Removes the first missing value created by differencing to keep clean data.

ML Python

data.diff().dropna()

Sample Model

This code creates a time series with a trend, tests if it is stationary, then applies differencing to remove the trend and tests stationarity again. The p-value shows if the data is stationary (lower than 0.05 means stationary).

ML Python

import pandas as pd
import numpy as np
from statsmodels.tsa.stattools import adfuller

# Create a simple time series with a trend
np.random.seed(0)
time = pd.Series(np.arange(10))
data = time * 2 + np.random.normal(size=10)

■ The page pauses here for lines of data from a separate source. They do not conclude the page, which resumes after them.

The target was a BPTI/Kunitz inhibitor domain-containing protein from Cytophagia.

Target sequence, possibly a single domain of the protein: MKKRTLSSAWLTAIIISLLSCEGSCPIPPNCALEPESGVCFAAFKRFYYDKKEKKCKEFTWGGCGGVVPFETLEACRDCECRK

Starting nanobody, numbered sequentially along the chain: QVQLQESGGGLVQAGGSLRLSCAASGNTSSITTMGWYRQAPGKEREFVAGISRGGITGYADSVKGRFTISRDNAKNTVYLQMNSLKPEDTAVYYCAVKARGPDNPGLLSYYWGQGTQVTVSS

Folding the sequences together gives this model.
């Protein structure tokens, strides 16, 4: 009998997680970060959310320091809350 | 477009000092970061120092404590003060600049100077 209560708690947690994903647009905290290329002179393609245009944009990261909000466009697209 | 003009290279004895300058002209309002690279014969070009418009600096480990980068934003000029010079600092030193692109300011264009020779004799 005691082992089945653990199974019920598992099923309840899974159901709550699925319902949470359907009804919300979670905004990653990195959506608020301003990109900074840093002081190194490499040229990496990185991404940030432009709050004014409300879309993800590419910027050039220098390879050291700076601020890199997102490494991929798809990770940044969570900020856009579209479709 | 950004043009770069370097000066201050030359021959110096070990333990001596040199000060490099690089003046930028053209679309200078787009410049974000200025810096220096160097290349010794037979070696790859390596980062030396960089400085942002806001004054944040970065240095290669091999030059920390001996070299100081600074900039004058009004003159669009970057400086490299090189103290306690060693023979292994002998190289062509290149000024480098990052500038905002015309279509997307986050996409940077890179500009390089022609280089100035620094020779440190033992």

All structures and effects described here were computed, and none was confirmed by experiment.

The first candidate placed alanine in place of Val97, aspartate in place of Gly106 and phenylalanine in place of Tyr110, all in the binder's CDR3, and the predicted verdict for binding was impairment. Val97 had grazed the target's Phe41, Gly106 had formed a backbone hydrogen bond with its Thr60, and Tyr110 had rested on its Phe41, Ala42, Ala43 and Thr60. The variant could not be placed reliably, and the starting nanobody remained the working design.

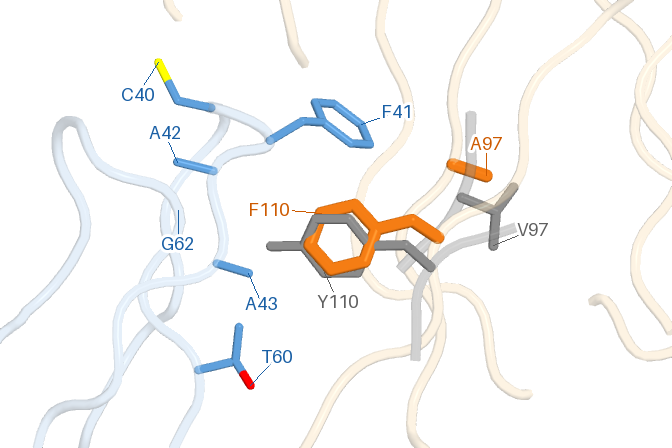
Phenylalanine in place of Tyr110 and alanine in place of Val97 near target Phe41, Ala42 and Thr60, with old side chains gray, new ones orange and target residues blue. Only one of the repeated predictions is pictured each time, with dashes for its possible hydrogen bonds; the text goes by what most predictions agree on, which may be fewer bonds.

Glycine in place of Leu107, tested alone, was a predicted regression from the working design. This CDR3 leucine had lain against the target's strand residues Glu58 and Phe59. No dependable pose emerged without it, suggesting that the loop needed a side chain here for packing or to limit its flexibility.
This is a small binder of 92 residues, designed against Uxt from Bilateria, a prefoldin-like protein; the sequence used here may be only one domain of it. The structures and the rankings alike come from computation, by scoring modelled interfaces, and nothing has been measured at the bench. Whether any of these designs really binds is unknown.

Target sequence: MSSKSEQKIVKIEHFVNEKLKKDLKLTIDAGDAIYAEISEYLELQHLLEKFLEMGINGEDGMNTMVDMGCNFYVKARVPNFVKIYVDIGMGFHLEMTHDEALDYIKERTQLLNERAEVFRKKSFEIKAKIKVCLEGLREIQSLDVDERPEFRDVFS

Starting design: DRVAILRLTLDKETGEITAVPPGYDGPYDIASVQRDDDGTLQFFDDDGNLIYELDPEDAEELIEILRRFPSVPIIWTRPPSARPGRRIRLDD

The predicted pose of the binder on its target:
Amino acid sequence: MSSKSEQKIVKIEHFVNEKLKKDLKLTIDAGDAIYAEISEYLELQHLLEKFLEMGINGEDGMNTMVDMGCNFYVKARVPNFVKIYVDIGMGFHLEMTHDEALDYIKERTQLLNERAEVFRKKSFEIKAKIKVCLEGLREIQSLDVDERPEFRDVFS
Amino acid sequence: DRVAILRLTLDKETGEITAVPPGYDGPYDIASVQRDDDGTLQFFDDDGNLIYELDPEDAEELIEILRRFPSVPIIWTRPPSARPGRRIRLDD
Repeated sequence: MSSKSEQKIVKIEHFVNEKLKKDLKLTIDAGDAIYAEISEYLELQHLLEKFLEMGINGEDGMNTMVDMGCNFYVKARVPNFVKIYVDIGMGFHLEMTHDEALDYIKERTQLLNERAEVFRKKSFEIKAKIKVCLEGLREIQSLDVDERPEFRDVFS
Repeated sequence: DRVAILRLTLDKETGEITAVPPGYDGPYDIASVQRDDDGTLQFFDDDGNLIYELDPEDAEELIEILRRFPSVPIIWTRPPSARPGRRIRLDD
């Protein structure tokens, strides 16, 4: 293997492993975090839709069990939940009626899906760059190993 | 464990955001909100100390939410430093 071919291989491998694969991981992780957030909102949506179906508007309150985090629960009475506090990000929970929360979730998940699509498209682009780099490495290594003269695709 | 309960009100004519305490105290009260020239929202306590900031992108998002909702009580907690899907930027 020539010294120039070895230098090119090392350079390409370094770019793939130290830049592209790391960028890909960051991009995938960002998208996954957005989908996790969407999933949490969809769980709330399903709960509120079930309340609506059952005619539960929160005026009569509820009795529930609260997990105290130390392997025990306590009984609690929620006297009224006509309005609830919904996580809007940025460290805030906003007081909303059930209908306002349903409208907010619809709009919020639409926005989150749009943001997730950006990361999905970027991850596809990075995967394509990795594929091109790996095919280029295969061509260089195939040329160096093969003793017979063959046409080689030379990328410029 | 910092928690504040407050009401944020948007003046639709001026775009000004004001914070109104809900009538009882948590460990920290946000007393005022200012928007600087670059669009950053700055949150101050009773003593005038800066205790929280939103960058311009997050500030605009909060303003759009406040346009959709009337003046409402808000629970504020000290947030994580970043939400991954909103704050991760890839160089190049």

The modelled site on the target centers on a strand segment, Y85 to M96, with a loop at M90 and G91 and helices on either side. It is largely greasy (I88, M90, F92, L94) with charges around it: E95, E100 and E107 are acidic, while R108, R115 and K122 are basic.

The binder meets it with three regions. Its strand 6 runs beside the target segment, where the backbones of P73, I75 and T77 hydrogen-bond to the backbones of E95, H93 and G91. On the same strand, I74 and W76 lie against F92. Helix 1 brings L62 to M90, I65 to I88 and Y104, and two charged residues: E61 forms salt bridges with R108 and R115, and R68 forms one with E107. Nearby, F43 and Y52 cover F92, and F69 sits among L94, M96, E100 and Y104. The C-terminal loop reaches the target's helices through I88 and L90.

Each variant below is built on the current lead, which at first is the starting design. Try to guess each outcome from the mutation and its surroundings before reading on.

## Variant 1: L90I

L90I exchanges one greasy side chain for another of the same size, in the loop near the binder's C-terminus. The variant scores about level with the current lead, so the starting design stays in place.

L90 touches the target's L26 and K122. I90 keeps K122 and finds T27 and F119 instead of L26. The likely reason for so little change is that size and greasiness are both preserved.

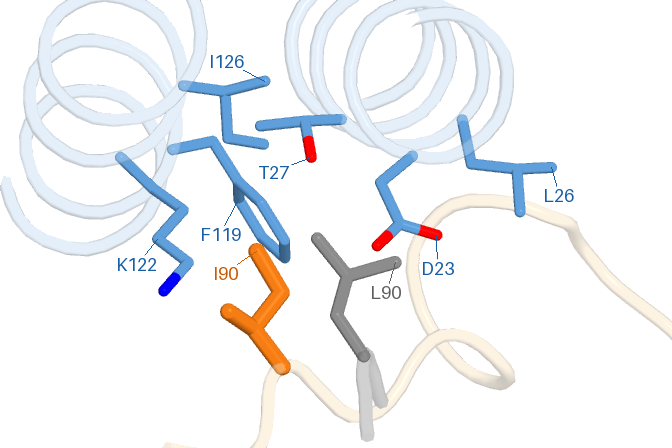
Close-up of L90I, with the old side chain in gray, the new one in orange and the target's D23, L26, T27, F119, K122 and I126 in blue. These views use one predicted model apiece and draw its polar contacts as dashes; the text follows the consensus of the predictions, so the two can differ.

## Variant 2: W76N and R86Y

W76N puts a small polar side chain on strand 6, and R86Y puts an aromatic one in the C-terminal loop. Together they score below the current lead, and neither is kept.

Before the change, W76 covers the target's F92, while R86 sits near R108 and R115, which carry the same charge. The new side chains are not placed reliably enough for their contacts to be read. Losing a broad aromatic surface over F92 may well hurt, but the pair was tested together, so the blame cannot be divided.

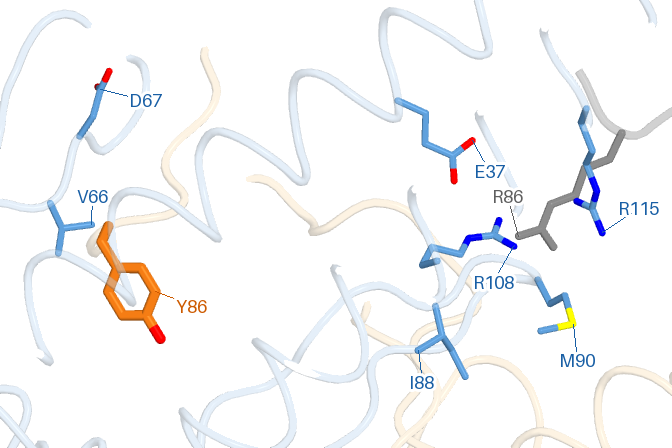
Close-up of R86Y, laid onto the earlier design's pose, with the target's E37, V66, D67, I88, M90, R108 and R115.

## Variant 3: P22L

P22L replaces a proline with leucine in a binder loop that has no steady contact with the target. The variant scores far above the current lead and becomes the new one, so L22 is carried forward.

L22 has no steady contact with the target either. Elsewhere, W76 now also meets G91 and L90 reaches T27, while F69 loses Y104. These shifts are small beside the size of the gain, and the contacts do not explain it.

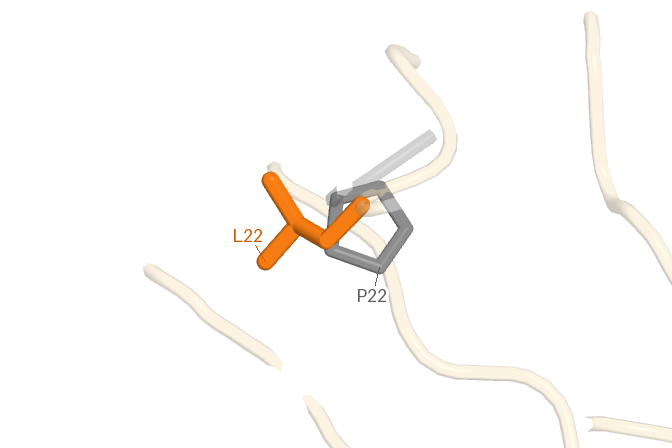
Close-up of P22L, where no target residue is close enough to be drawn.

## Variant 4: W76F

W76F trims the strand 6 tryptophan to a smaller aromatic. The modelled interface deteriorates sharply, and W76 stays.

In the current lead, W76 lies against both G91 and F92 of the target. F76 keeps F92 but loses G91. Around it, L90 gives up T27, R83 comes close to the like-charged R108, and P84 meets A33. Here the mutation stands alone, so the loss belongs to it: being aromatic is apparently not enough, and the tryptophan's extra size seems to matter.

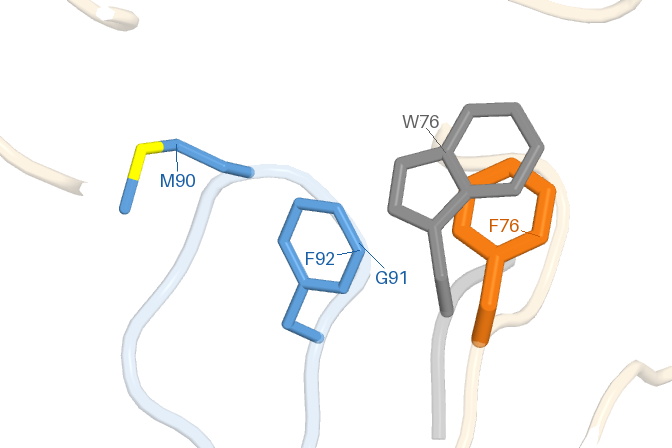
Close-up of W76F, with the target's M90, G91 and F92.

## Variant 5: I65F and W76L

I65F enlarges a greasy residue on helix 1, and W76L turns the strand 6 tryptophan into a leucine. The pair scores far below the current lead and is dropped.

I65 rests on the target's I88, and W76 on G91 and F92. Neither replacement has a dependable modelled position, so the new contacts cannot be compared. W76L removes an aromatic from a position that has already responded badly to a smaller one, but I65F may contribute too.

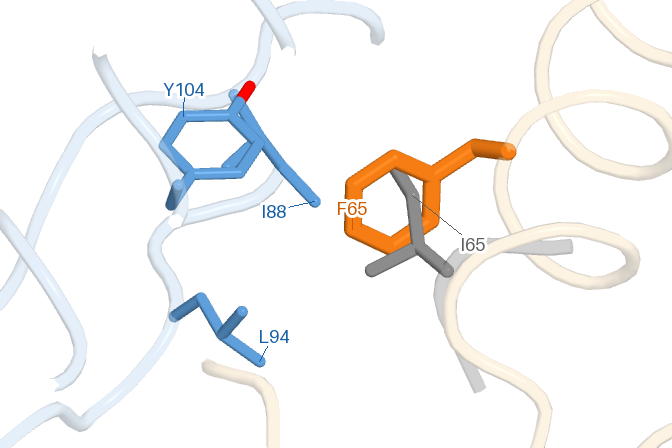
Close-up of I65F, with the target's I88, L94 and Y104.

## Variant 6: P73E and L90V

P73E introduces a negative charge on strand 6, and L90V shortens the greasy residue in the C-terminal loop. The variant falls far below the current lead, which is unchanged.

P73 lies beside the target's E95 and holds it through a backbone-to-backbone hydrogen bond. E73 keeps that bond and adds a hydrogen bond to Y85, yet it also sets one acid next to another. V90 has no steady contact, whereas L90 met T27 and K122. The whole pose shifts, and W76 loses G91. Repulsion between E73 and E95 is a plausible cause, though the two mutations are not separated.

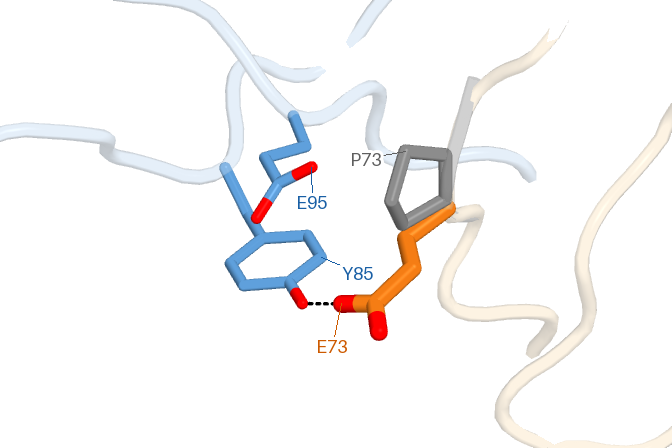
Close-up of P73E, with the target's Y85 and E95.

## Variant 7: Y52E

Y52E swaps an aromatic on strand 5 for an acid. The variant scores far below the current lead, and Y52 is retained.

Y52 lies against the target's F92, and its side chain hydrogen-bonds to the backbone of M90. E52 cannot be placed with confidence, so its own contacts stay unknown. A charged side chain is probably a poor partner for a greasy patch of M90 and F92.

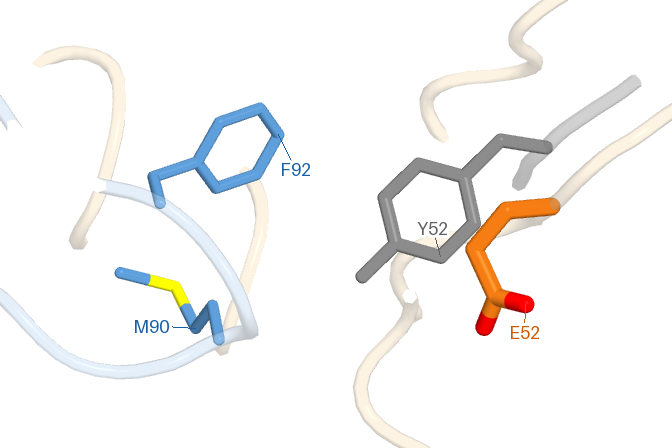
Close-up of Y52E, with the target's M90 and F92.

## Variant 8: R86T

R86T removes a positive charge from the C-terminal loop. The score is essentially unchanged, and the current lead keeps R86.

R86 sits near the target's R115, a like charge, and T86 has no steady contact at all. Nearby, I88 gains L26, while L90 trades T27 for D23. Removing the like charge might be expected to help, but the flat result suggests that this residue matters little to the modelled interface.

# Check if data is stationary using Augmented Dickey-Fuller test
result_before = adfuller(data)

# Apply differencing to remove trend
diff_data = data.diff().dropna()

# Check stationarity again
result_after = adfuller(diff_data)

print(f"ADF Statistic before differencing: {result_before[0]:.4f}")
print(f"p-value before differencing: {result_before[1]:.4f}")
print(f"ADF Statistic after differencing: {result_after[0]:.4f}")
print(f"p-value after differencing: {result_after[1]:.4f}")

OutputSuccess

Important Notes

Differencing can create missing values at the start; always handle them (e.g., drop or fill).

Stationarity is important because many time series models assume stable data patterns.

Sometimes multiple differencing steps are needed to achieve stationarity.

Summary

Stationarity means data patterns stay consistent over time.

Differencing removes trends or seasonality to help make data stationary.

Testing stationarity before and after differencing helps prepare data for time series models.